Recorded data
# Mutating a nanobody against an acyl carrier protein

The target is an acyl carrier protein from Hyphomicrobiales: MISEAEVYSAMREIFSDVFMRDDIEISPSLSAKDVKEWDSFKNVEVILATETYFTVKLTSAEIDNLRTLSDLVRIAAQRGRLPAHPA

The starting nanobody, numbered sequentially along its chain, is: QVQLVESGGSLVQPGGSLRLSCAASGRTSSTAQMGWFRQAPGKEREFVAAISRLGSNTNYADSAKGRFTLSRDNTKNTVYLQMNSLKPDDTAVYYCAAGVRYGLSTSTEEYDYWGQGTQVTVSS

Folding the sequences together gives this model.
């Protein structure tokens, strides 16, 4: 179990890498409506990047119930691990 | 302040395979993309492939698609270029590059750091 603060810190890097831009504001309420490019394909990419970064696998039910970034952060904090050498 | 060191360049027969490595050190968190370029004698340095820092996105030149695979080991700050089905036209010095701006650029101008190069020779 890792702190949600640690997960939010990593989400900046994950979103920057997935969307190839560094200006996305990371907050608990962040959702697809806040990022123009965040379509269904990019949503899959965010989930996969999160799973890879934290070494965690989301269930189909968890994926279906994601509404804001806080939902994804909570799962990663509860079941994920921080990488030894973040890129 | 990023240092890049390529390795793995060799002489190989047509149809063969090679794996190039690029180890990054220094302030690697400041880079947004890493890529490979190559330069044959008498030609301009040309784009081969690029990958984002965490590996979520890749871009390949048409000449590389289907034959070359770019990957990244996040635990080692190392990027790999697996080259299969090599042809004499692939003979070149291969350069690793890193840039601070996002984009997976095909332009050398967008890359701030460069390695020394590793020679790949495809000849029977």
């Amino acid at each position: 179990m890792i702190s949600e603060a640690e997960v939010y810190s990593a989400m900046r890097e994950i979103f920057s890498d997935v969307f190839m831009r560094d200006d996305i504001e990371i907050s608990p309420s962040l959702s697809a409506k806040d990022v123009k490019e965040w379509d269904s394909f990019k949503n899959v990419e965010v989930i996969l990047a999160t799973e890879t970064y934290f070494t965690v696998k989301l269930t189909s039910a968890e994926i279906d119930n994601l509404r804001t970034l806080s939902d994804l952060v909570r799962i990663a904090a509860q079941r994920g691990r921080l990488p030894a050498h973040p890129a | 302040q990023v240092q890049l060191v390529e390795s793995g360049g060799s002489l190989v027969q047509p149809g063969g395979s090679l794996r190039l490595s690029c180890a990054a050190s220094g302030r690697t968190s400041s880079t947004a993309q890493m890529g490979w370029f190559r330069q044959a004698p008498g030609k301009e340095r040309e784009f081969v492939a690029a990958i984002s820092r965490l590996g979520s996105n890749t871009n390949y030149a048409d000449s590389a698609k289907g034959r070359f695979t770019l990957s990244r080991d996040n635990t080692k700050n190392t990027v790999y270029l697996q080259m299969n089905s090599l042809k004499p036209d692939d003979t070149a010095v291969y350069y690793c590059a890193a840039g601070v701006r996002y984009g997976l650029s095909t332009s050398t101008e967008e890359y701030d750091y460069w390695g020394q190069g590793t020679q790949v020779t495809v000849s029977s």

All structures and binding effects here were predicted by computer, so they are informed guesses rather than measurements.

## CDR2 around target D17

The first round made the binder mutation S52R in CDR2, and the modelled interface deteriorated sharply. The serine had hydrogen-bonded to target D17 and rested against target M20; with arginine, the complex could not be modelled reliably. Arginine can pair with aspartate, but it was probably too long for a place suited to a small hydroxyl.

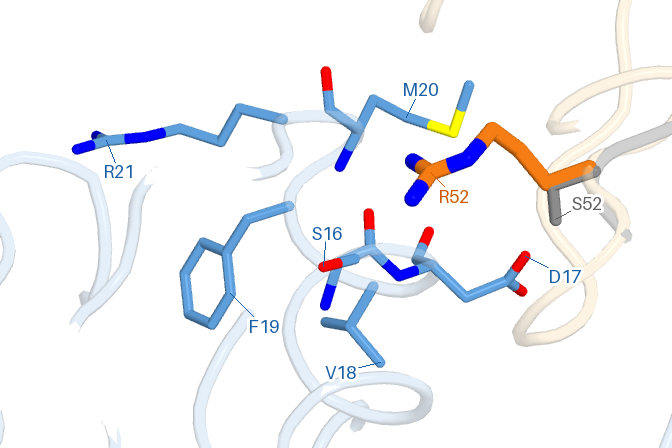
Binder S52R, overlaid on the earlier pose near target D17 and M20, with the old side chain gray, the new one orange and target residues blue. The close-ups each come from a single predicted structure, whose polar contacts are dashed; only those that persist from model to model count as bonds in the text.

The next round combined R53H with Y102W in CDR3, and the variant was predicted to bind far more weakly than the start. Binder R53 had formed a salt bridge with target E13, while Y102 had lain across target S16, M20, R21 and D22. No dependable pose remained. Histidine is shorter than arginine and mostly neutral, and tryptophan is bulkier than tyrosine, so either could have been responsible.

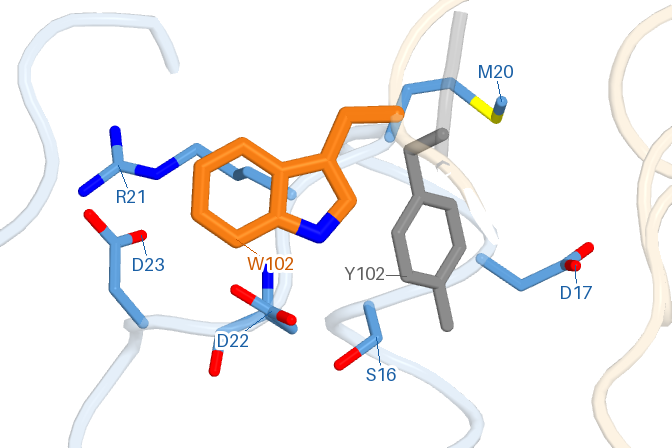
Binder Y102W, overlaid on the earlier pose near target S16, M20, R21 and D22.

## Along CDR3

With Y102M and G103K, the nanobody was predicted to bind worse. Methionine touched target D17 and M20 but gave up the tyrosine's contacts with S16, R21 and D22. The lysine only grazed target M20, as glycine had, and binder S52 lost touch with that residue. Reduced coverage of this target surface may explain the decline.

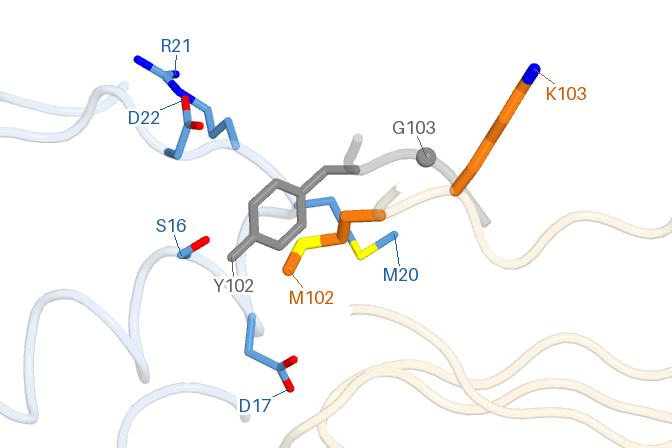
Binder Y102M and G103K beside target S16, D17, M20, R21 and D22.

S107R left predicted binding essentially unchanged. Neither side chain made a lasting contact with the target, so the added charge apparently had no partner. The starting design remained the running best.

...

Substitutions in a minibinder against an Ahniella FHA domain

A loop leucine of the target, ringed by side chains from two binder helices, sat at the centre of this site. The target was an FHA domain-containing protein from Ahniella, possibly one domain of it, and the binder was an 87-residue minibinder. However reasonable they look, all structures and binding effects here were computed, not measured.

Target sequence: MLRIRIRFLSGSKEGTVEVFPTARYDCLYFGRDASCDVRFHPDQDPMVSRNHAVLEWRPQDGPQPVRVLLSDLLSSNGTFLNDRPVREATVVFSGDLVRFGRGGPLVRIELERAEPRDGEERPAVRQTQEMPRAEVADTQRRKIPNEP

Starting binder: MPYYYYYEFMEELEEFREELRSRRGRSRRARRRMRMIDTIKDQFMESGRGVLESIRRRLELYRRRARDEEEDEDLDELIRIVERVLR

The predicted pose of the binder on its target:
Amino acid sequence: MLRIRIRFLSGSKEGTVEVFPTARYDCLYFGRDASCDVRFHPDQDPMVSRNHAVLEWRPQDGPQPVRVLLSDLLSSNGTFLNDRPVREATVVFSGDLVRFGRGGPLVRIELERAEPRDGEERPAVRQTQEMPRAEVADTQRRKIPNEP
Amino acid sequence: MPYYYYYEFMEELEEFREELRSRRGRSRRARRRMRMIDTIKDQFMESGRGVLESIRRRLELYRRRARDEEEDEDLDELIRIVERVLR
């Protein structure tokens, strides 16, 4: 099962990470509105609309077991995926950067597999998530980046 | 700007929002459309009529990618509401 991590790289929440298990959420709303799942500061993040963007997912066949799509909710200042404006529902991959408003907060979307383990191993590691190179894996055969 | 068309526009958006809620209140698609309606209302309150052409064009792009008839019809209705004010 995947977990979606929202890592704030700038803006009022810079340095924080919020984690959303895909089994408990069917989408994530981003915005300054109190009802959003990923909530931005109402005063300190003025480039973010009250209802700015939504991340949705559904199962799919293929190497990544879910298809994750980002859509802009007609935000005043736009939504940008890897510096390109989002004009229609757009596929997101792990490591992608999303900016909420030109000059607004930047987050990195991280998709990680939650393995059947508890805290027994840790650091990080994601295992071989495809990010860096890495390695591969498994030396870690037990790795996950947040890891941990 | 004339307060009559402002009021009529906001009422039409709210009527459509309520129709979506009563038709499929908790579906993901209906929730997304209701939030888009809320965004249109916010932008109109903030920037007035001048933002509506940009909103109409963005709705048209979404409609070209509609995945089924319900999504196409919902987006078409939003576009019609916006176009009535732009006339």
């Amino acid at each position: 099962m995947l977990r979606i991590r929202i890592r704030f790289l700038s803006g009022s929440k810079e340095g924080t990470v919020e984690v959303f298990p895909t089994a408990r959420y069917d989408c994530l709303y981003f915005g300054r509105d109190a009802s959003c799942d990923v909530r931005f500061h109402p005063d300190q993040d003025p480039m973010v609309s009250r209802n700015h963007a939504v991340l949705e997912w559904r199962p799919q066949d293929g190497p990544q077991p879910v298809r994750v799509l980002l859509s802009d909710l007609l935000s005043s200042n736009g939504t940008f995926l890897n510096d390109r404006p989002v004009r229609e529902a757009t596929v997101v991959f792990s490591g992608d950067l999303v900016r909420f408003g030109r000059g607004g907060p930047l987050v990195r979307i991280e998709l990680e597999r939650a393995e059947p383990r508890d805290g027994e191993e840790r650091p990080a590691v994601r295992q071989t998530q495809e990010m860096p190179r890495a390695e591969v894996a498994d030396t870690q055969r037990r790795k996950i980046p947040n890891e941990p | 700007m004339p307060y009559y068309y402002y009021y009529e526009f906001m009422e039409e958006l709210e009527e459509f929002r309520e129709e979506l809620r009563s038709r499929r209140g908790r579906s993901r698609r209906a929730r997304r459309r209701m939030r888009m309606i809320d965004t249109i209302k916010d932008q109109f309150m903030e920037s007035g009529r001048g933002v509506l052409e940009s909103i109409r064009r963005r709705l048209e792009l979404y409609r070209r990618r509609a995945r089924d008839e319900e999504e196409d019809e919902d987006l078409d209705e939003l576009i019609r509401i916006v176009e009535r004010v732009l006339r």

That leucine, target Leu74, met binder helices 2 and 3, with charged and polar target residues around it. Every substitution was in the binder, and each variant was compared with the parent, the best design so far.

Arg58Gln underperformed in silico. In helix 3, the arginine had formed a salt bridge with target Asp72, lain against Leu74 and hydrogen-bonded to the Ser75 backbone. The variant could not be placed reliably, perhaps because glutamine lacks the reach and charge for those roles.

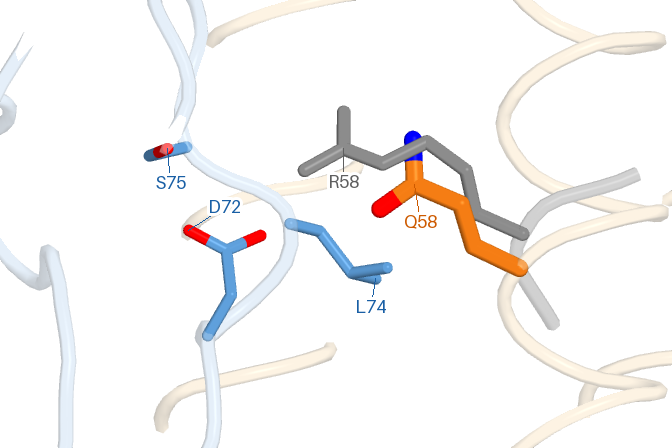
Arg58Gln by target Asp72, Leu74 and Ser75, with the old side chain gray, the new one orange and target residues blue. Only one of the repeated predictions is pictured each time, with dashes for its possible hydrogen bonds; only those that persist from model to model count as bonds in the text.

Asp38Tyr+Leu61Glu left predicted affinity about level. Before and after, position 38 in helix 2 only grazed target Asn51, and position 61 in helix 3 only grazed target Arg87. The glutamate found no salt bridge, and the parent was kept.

TRY IT:
Please give an exact copy of the entries above, from the line with "# Mutating a" down to the line with "Folding the sequences", inclusive, and nothing else.

TASK ANSWER:
# Mutating a nanobody against an acyl carrier protein

The target is an acyl carrier protein from Hyphomicrobiales: MISEAEVYSAMREIFSDVFMRDDIEISPSLSAKDVKEWDSFKNVEVILATETYFTVKLTSAEIDNLRTLSDLVRIAAQRGRLPAHPA

The starting nanobody, numbered sequentially along its chain, is: QVQLVESGGSLVQPGGSLRLSCAASGRTSSTAQMGWFRQAPGKEREFVAAISRLGSNTNYADSAKGRFTLSRDNTKNTVYLQMNSLKPDDTAVYYCAAGVRYGLSTSTEEYDYWGQGTQVTVSS

Folding the sequences together gives this model.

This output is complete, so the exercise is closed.